EXERCISE INSTRUCTIONS> Every record is to be returned as written, with no omissions.

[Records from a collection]
____________

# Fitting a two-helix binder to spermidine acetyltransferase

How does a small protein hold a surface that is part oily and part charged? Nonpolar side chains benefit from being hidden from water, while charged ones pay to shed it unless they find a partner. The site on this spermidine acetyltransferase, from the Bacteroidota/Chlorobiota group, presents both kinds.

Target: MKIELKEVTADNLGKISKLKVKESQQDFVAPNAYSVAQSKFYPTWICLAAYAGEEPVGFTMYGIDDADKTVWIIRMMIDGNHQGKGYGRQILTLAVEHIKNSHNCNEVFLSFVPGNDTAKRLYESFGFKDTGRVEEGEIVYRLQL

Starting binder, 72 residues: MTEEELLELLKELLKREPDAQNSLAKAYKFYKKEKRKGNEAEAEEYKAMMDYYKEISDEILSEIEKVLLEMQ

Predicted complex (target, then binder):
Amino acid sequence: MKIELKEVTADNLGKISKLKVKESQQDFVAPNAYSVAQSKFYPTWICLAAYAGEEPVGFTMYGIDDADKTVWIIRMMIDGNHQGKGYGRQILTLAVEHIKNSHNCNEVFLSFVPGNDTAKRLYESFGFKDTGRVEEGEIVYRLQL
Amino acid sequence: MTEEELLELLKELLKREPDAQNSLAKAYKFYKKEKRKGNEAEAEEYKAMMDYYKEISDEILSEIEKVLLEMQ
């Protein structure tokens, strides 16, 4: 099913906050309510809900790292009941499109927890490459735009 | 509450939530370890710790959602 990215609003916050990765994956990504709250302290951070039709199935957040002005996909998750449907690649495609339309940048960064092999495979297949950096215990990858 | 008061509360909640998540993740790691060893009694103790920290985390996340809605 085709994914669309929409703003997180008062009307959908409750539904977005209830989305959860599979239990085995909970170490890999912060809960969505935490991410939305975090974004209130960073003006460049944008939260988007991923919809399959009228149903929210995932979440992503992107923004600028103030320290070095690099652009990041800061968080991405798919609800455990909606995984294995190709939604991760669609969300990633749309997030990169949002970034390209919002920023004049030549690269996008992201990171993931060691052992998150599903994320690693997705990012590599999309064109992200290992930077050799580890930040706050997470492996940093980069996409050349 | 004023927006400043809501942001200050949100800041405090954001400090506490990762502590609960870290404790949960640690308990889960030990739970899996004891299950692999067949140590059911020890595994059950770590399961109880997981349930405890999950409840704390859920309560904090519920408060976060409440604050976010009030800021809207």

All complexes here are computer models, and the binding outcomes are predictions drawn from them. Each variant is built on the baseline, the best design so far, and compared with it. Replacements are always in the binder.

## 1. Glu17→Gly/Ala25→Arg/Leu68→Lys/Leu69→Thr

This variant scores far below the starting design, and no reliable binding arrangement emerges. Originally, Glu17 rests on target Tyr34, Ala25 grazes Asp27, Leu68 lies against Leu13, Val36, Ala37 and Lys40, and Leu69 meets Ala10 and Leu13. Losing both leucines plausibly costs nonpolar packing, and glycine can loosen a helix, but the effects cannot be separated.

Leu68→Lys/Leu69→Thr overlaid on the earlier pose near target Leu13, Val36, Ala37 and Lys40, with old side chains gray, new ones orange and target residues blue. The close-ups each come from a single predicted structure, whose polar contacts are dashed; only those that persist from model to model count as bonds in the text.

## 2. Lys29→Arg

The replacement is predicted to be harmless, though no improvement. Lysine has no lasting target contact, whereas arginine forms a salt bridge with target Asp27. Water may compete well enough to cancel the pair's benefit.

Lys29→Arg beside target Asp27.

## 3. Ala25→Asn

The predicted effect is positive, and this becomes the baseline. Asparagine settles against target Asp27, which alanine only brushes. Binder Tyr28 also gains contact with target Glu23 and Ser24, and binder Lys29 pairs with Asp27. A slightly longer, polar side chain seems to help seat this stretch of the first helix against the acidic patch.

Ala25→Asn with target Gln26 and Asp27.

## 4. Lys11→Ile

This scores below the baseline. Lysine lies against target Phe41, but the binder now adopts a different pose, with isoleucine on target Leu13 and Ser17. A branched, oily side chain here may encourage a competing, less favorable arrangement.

____________

ANSWER AREA>
# Fitting a two-helix binder to spermidine acetyltransferase

How does a small protein hold a surface that is part oily and part charged? Nonpolar side chains benefit from being hidden from water, while charged ones pay to shed it unless they find a partner. The site on this spermidine acetyltransferase, from the Bacteroidota/Chlorobiota group, presents both kinds.

Target: MKIELKEVTADNLGKISKLKVKESQQDFVAPNAYSVAQSKFYPTWICLAAYAGEEPVGFTMYGIDDADKTVWIIRMMIDGNHQGKGYGRQILTLAVEHIKNSHNCNEVFLSFVPGNDTAKRLYESFGFKDTGRVEEGEIVYRLQL

Starting binder, 72 residues: MTEEELLELLKELLKREPDAQNSLAKAYKFYKKEKRKGNEAEAEEYKAMMDYYKEISDEILSEIEKVLLEMQ

Predicted complex (target, then binder):
Amino acid sequence: MKIELKEVTADNLGKISKLKVKESQQDFVAPNAYSVAQSKFYPTWICLAAYAGEEPVGFTMYGIDDADKTVWIIRMMIDGNHQGKGYGRQILTLAVEHIKNSHNCNEVFLSFVPGNDTAKRLYESFGFKDTGRVEEGEIVYRLQL
Amino acid sequence: MTEEELLELLKELLKREPDAQNSLAKAYKFYKKEKRKGNEAEAEEYKAMMDYYKEISDEILSEIEKVLLEMQ
């Protein structure tokens, strides 16, 4: 099913906050309510809900790292009941499109927890490459735009 | 509450939530370890710790959602 990215609003916050990765994956990504709250302290951070039709199935957040002005996909998750449907690649495609339309940048960064092999495979297949950096215990990858 | 008061509360909640998540993740790691060893009694103790920290985390996340809605 085709994914669309929409703003997180008062009307959908409750539904977005209830989305959860599979239990085995909970170490890999912060809960969505935490991410939305975090974004209130960073003006460049944008939260988007991923919809399959009228149903929210995932979440992503992107923004600028103030320290070095690099652009990041800061968080991405798919609800455990909606995984294995190709939604991760669609969300990633749309997030990169949002970034390209919002920023004049030549690269996008992201990171993931060691052992998150599903994320690693997705990012590599999309064109992200290992930077050799580890930040706050997470492996940093980069996409050349 | 004023927006400043809501942001200050949100800041405090954001400090506490990762502590609960870290404790949960640690308990889960030990739970899996004891299950692999067949140590059911020890595994059950770590399961109880997981349930405890999950409840704390859920309560904090519920408060976060409440604050976010009030800021809207």

All complexes here are computer models, and the binding outcomes are predictions drawn from them. Each variant is built on the baseline, the best design so far, and compared with it. Replacements are always in the binder.

## 1. Glu17→Gly/Ala25→Arg/Leu68→Lys/Leu69→Thr

This variant scores far below the starting design, and no reliable binding arrangement emerges. Originally, Glu17 rests on target Tyr34, Ala25 grazes Asp27, Leu68 lies against Leu13, Val36, Ala37 and Lys40, and Leu69 meets Ala10 and Leu13. Losing both leucines plausibly costs nonpolar packing, and glycine can loosen a helix, but the effects cannot be separated.

Leu68→Lys/Leu69→Thr overlaid on the earlier pose near target Leu13, Val36, Ala37 and Lys40, with old side chains gray, new ones orange and target residues blue. The close-ups each come from a single predicted structure, whose polar contacts are dashed; only those that persist from model to model count as bonds in the text.

## 2. Lys29→Arg

The replacement is predicted to be harmless, though no improvement. Lysine has no lasting target contact, whereas arginine forms a salt bridge with target Asp27. Water may compete well enough to cancel the pair's benefit.

Lys29→Arg beside target Asp27.

## 3. Ala25→Asn

The predicted effect is positive, and this becomes the baseline. Asparagine settles against target Asp27, which alanine only brushes. Binder Tyr28 also gains contact with target Glu23 and Ser24, and binder Lys29 pairs with Asp27. A slightly longer, polar side chain seems to help seat this stretch of the first helix against the acidic patch.

Ala25→Asn with target Gln26 and Asp27.

## 4. Lys11→Ile

This scores below the baseline. Lysine lies against target Phe41, but the binder now adopts a different pose, with isoleucine on target Leu13 and Ser17. A branched, oily side chain here may encourage a competing, less favorable arrangement.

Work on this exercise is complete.